Set up regular calls or distance visits with your sponsor, mentor, or a close friend.
Even if I am primarily using online recovery support platforms, it is still important to connect 1:1 with others. Sponsorship is an incredible tool that helps so many with accountability going through the steps. Others find that mentorship and friendship is instrumental in helping them stay connected and more engaged in virtual recovery. I love to schedule regular 1:1 Zoom or Facetime calls with my recovery peeps.
Switch it up!
Used to AA, NA or Alanon? Switch up one of your meetings for a different group. All Recovery meetings, Celebrate Recovery and many more are available. You can even try a meeting in another country! In the Rooms has been so helpful for me to be able to explore other recovery pathways and step outside of my comfort zone a bit. Usually when I do this, I feel invigorated and as in all recovery meetings, I always take something away from whatever pathway I participate in.
Avoid Multitasking.
This is a tough one for me. According to my husband, I am the “queen of multi-tasking” and to my own detriment sometimes. If I am distracted, I don’t get as much out of meetings. And most importantly, I’m not able to give as much.

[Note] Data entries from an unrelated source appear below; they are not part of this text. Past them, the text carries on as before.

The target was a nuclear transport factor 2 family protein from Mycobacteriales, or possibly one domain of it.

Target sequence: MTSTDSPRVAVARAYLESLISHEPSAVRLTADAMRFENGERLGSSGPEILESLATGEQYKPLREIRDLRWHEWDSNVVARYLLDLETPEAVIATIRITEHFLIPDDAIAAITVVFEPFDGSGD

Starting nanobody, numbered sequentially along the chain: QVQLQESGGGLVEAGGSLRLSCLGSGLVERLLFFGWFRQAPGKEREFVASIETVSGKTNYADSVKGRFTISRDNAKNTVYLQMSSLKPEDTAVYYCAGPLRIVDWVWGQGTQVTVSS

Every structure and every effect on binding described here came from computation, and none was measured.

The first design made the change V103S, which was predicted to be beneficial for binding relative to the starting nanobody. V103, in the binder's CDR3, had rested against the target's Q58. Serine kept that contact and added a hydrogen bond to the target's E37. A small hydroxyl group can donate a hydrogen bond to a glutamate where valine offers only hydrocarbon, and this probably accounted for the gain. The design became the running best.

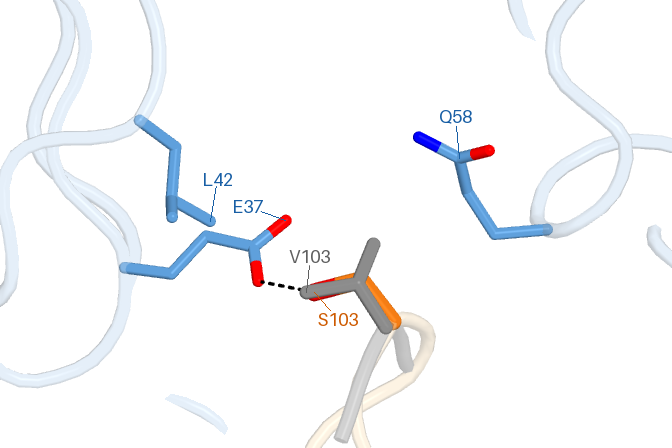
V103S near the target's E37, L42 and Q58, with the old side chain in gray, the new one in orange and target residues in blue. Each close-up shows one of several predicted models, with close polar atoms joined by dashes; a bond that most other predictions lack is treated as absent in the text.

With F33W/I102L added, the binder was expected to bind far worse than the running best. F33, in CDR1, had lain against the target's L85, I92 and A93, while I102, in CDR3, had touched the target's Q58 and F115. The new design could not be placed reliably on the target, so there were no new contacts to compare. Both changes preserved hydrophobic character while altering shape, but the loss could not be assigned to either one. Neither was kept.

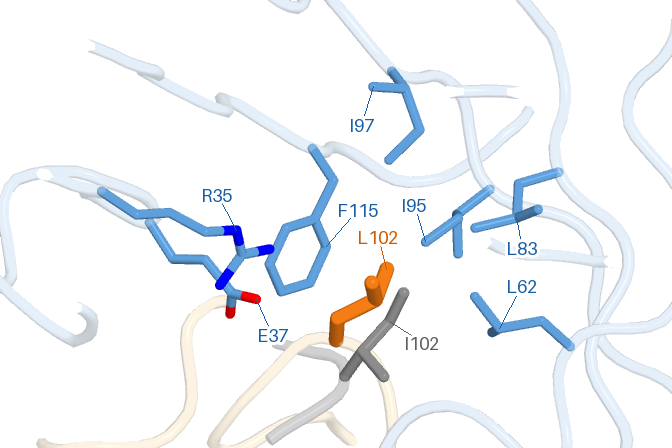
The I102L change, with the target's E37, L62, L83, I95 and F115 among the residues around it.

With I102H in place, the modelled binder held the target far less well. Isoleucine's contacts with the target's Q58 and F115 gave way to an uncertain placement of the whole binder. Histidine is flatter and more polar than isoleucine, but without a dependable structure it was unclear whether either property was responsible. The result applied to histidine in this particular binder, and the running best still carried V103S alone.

When I put my cell phone down or whatever else I am doing and really tune in, I have so much more of a connected and authentic virtual experience.
Make Virtual Connecting Fun.
Recently, for a recovery milestone, I hosted a “gratitude brunch” for my family and close friends in recovery. It was so fun! We had food, music, a popcorn-style gratitude circle and my kiddos even danced around the room at the end to that awesome song from Zootopia. It was awesome. I have a good friend who regularly hosts Zoom dance parties. You can keep your camera on or off and dance to your hearts content. I’ve heard of other fellowships doing this as well. Virtual teas or coffees or workout sessions: there are so many ways to keep it fresh and fun.
Schedule Screen Free Time.
Maybe this sounds a bit daunting for you—the thought of turning it all off. I have a past featured blog post at The Grit and Grace Project that talks about just this: detoxing from social media. You might be thinking “whoa, slow down a bit” and okay, it doesn’t have to be as extreme as completely giving it up. Maybe schedule some time in during the day, evening or weekend, where you do something else. Perhaps pick up a book, go for a walk, or try a new hobby (my husband has learned how to make the yummiest bread!). If you have a family, hang out with them. Play a board game, make up some fun games to play in the yard (our favorite is pretend fishing or monster hunting with flashlights). If you are single, hang out with your pet(s) or plants or just your sweet, lovely self. Take a deep breath and exhale.
These are unprecedented times.
I’ve heard this said in over a million different ways over countless platforms. Though they are different and challenging, we can rise above and learn something from them. I hope that what has been working for me when I feel the virtual burn-out kicking in, can inspire you to feel recharged in your recovery.